• _Instructions for the task_:
Could you find each line of the data below that contains the word "bridge" and copy those lines?

• _Extracted data_:
--- START ---

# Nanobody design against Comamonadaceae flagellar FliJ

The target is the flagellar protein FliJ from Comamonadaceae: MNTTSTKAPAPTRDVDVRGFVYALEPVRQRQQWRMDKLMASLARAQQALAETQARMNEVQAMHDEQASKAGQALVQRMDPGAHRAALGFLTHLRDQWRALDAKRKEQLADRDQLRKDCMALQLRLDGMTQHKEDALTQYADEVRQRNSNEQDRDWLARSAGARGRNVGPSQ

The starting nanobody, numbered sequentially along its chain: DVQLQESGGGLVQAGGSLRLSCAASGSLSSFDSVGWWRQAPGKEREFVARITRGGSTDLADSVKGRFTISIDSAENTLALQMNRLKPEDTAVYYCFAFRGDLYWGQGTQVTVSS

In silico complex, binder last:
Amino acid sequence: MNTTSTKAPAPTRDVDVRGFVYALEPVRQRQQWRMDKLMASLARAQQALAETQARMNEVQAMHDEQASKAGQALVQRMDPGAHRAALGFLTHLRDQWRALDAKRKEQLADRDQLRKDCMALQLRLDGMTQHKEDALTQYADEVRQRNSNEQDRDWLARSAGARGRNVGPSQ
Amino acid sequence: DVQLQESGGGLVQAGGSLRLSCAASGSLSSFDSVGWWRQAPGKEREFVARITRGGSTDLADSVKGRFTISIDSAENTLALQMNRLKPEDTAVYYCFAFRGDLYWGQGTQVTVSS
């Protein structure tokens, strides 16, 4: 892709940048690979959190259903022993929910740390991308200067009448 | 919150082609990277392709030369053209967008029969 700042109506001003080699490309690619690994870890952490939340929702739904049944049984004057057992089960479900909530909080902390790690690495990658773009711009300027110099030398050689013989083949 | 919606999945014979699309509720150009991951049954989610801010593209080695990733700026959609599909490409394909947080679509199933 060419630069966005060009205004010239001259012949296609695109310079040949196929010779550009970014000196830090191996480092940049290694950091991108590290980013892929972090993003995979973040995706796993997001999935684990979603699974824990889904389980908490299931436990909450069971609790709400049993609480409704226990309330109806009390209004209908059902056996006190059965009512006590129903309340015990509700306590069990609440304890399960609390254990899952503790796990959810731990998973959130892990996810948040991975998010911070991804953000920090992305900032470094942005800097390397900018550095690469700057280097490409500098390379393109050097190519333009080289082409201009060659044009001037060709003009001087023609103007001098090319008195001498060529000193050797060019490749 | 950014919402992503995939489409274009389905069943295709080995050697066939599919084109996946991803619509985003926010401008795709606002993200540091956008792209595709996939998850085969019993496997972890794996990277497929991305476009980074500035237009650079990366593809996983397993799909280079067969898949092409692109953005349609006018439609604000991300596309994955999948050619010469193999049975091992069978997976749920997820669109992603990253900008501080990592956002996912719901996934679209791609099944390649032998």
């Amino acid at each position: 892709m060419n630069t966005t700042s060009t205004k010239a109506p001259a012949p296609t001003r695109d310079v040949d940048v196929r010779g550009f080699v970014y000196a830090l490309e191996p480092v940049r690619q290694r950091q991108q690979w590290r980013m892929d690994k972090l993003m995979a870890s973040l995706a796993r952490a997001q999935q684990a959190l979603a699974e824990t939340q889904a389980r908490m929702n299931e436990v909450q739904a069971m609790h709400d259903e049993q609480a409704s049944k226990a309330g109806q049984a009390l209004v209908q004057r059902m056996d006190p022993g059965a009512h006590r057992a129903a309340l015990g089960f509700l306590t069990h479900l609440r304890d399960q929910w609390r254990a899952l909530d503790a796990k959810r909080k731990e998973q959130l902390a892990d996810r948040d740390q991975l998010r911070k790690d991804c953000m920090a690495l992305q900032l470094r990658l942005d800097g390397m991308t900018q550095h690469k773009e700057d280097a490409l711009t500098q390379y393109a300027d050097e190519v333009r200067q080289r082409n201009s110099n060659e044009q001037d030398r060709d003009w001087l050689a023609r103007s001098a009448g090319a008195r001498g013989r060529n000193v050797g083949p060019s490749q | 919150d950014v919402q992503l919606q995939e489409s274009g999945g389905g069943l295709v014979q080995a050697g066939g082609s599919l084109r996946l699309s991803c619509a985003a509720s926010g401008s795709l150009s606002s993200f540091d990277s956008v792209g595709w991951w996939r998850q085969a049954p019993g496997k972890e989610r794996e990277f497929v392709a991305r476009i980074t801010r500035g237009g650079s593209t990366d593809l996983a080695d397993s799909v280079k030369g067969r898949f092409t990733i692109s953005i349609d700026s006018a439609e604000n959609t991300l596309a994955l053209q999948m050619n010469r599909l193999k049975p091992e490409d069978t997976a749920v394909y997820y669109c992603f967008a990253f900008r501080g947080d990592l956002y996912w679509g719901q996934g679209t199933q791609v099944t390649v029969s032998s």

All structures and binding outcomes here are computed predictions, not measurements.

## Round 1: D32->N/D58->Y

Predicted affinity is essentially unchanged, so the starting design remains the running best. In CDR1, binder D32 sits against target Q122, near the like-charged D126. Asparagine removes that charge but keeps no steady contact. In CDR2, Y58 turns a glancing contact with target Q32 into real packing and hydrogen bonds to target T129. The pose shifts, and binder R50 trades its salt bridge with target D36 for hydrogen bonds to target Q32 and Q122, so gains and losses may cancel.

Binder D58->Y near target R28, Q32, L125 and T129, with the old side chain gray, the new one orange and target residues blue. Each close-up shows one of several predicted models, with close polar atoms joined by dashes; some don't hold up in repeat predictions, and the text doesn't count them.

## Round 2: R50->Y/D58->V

--- END ---
--- START ---

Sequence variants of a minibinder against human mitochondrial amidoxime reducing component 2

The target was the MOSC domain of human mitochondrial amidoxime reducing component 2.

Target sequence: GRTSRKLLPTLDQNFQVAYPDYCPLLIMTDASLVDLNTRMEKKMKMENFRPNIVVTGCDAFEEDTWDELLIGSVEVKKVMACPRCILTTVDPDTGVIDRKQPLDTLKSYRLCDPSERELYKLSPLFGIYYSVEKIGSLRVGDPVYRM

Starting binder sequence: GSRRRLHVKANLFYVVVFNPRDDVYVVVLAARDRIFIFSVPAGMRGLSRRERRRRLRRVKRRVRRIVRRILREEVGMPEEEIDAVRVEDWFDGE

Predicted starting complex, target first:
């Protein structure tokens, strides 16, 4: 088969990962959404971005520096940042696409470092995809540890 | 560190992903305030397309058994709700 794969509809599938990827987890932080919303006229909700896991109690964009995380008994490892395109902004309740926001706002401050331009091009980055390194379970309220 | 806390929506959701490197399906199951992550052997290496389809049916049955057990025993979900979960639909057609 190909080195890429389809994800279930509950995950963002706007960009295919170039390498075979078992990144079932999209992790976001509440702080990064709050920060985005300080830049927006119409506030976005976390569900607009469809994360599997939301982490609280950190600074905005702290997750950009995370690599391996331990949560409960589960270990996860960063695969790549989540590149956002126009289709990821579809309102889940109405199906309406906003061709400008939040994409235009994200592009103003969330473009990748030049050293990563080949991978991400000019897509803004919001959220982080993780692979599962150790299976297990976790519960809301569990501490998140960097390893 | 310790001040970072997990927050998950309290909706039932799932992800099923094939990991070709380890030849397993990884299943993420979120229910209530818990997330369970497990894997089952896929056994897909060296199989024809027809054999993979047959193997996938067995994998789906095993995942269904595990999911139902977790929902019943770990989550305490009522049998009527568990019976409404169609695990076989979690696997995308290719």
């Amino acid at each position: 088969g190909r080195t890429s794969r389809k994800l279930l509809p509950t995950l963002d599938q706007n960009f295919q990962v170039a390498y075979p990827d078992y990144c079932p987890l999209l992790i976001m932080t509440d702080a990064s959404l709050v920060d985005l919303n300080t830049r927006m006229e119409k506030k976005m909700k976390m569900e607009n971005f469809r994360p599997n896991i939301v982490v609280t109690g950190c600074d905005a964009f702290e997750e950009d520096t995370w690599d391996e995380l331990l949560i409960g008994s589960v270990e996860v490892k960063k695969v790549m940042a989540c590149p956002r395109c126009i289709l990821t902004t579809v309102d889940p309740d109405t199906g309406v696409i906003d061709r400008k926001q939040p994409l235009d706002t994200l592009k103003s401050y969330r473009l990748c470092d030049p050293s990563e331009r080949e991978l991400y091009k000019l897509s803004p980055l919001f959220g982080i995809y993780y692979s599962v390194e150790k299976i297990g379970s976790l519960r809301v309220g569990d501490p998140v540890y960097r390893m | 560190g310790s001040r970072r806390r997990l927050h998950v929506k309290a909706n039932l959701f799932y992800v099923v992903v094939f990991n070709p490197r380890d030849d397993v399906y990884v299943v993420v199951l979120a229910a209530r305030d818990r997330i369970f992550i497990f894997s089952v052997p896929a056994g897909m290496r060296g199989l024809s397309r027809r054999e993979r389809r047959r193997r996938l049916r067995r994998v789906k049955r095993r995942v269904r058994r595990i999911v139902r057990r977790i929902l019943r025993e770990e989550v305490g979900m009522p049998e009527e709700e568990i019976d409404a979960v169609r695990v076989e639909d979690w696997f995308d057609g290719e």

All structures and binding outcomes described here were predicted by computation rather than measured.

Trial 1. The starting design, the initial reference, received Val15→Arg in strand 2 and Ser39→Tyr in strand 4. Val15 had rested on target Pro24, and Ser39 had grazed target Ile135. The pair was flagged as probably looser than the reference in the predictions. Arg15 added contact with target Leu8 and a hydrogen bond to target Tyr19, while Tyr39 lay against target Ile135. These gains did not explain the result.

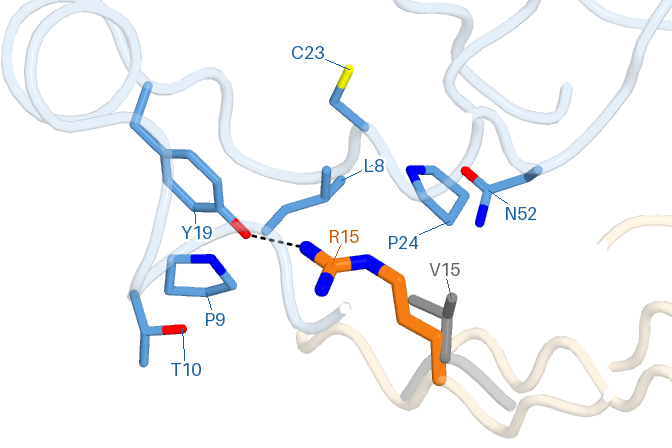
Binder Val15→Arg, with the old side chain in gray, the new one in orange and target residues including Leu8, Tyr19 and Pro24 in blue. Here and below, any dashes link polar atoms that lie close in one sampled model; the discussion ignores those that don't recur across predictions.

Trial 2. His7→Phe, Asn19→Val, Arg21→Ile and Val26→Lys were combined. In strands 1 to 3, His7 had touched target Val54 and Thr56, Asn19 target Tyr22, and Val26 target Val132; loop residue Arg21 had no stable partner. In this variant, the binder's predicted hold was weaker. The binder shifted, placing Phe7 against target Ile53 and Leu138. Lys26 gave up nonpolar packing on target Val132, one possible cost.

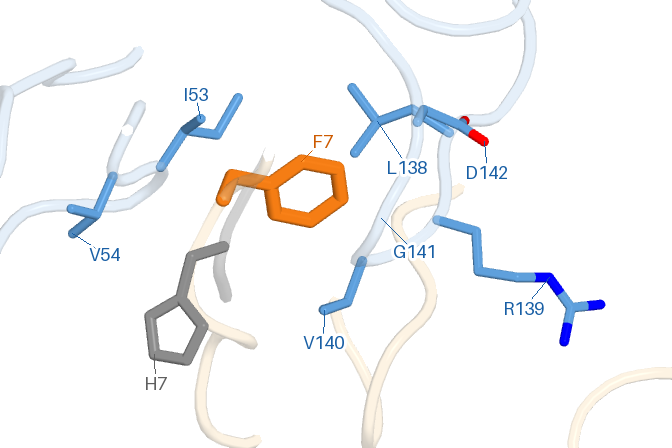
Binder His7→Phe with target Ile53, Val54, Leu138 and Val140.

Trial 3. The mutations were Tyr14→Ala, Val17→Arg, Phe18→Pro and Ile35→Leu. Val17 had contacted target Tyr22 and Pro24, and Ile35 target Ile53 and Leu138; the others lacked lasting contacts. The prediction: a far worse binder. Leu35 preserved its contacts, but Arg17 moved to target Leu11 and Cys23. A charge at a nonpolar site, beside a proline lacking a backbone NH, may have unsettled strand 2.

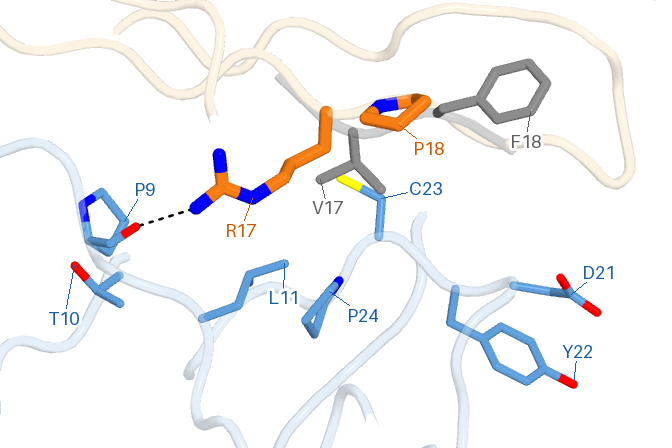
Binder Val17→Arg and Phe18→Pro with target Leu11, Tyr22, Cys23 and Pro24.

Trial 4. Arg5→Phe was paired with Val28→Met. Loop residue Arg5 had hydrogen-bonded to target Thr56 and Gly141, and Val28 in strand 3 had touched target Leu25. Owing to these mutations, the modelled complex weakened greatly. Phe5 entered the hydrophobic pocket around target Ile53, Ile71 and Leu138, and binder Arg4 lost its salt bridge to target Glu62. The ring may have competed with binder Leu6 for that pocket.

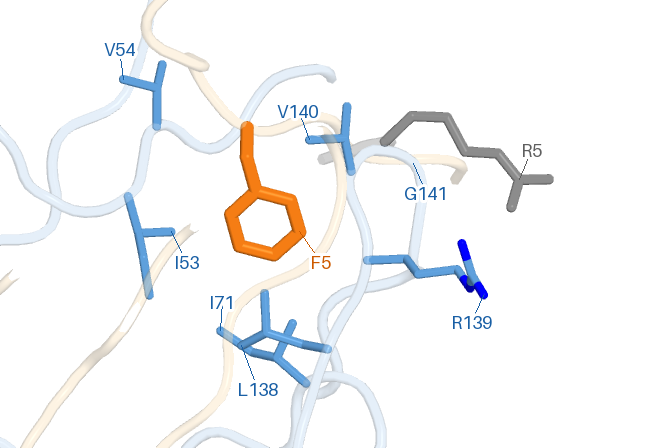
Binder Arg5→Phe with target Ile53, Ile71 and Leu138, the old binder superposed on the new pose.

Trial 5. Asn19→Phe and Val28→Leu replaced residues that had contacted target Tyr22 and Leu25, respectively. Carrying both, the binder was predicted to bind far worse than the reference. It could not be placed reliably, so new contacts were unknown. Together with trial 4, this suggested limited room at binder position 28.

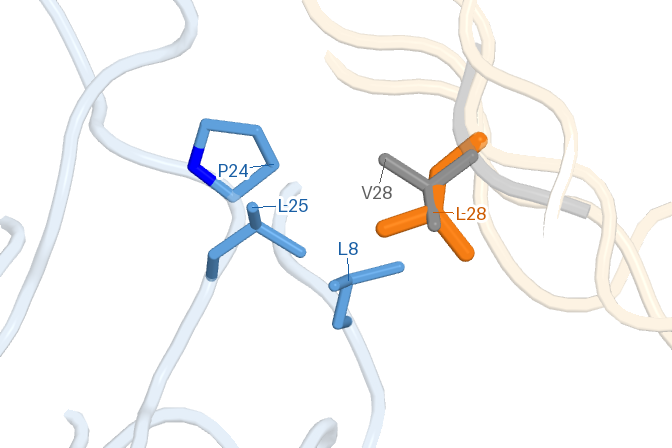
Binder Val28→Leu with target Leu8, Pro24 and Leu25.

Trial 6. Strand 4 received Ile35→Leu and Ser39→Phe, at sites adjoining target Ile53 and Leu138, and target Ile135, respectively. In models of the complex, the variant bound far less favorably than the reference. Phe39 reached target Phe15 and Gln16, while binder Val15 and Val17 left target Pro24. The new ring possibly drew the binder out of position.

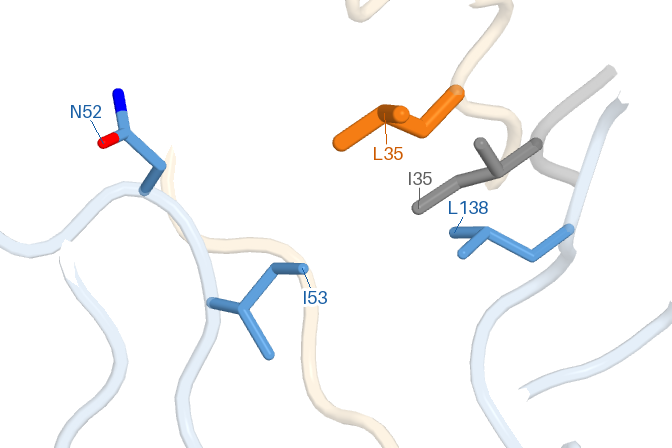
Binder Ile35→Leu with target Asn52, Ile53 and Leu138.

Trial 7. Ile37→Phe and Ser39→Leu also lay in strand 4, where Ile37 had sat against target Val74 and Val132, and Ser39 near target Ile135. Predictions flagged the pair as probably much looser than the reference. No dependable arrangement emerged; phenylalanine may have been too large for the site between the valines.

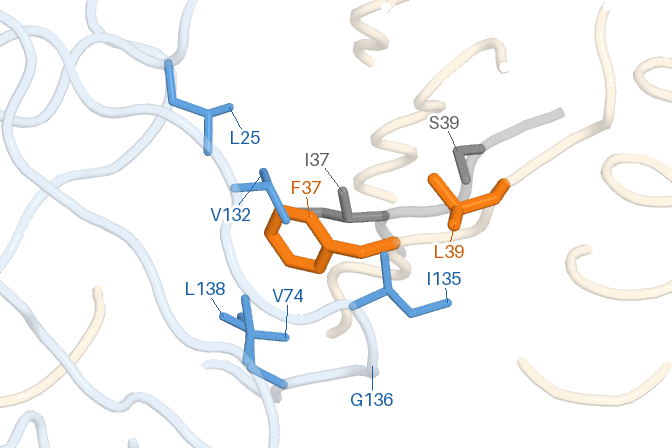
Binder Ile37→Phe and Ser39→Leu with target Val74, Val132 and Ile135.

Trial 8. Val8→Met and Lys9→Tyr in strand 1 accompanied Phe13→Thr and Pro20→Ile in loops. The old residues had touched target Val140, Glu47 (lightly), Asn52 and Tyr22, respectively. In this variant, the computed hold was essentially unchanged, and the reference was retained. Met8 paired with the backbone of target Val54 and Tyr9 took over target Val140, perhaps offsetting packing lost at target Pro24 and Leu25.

--- END ---
--- START ---

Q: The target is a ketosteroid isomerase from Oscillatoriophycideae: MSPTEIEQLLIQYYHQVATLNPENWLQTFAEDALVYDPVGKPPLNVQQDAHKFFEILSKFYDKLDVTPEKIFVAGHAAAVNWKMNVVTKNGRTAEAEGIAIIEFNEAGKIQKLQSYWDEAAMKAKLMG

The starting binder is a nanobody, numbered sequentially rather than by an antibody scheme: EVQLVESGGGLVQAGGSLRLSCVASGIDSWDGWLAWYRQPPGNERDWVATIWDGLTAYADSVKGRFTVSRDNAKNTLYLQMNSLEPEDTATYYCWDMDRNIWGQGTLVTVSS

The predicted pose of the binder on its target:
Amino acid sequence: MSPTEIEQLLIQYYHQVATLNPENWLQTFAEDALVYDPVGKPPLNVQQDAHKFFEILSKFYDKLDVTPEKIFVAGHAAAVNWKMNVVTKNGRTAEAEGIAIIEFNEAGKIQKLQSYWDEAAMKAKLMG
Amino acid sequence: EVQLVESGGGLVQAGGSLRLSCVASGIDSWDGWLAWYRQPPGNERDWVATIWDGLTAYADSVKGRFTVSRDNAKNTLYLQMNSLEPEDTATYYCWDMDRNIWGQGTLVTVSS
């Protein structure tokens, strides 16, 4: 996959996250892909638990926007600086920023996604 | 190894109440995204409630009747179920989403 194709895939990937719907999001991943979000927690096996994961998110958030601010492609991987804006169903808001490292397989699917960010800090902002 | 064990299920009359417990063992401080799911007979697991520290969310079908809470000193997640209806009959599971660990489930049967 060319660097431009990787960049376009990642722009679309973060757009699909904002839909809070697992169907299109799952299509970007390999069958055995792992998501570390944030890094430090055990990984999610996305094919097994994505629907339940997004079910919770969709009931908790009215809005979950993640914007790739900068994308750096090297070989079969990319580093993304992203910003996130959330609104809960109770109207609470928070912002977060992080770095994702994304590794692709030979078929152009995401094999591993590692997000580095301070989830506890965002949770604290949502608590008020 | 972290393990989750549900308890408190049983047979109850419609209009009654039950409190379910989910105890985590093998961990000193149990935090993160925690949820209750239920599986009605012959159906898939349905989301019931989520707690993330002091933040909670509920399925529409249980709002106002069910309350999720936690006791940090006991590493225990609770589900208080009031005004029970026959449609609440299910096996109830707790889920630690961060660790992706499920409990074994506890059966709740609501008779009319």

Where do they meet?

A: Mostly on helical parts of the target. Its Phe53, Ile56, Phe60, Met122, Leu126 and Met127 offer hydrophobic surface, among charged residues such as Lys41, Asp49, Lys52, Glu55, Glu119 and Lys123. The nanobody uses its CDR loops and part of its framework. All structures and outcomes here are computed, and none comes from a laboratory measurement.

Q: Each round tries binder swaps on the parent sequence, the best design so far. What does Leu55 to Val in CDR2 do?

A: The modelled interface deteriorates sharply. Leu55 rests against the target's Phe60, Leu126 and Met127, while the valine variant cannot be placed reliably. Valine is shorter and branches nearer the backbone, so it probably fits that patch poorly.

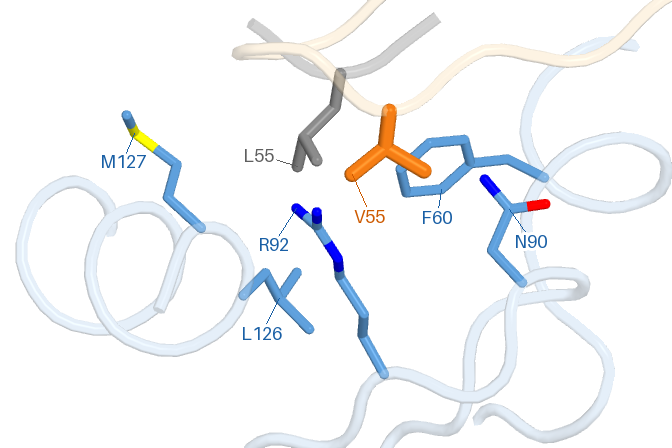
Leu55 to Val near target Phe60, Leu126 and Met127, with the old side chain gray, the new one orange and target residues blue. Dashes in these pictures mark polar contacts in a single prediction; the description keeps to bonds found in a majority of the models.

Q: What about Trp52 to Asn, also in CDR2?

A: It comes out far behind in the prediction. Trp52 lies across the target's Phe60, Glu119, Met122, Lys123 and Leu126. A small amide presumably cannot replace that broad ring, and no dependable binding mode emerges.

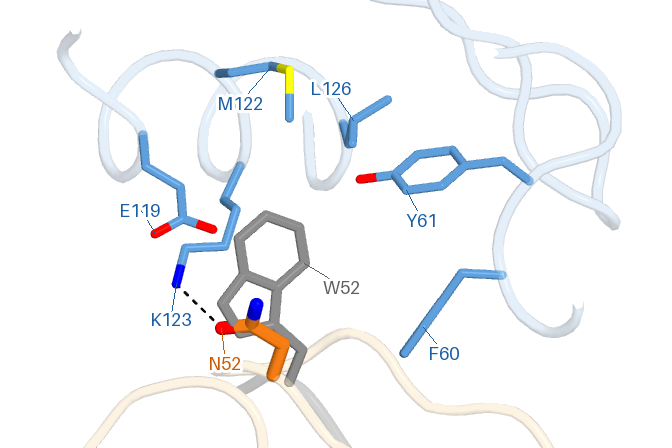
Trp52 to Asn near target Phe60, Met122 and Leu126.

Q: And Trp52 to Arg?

--- END ---

• _Solution to this problem_:
Predicted affinity is essentially unchanged, so the starting design remains the running best. In CDR1, binder D32 sits against target Q122, near the like-charged D126. Asparagine removes that charge but keeps no steady contact. In CDR2, Y58 turns a glancing contact with target Q32 into real packing and hydrogen bonds to target T129. The pose shifts, and binder R50 trades its salt bridge with target D36 for hydrogen bonds to target Q32 and Q122, so gains and losses may cancel.
Trial 4. Arg5→Phe was paired with Val28→Met. Loop residue Arg5 had hydrogen-bonded to target Thr56 and Gly141, and Val28 in strand 3 had touched target Leu25. Owing to these mutations, the modelled complex weakened greatly. Phe5 entered the hydrophobic pocket around target Ile53, Ile71 and Leu138, and binder Arg4 lost its salt bridge to target Glu62. The ring may have competed with binder Leu6 for that pocket.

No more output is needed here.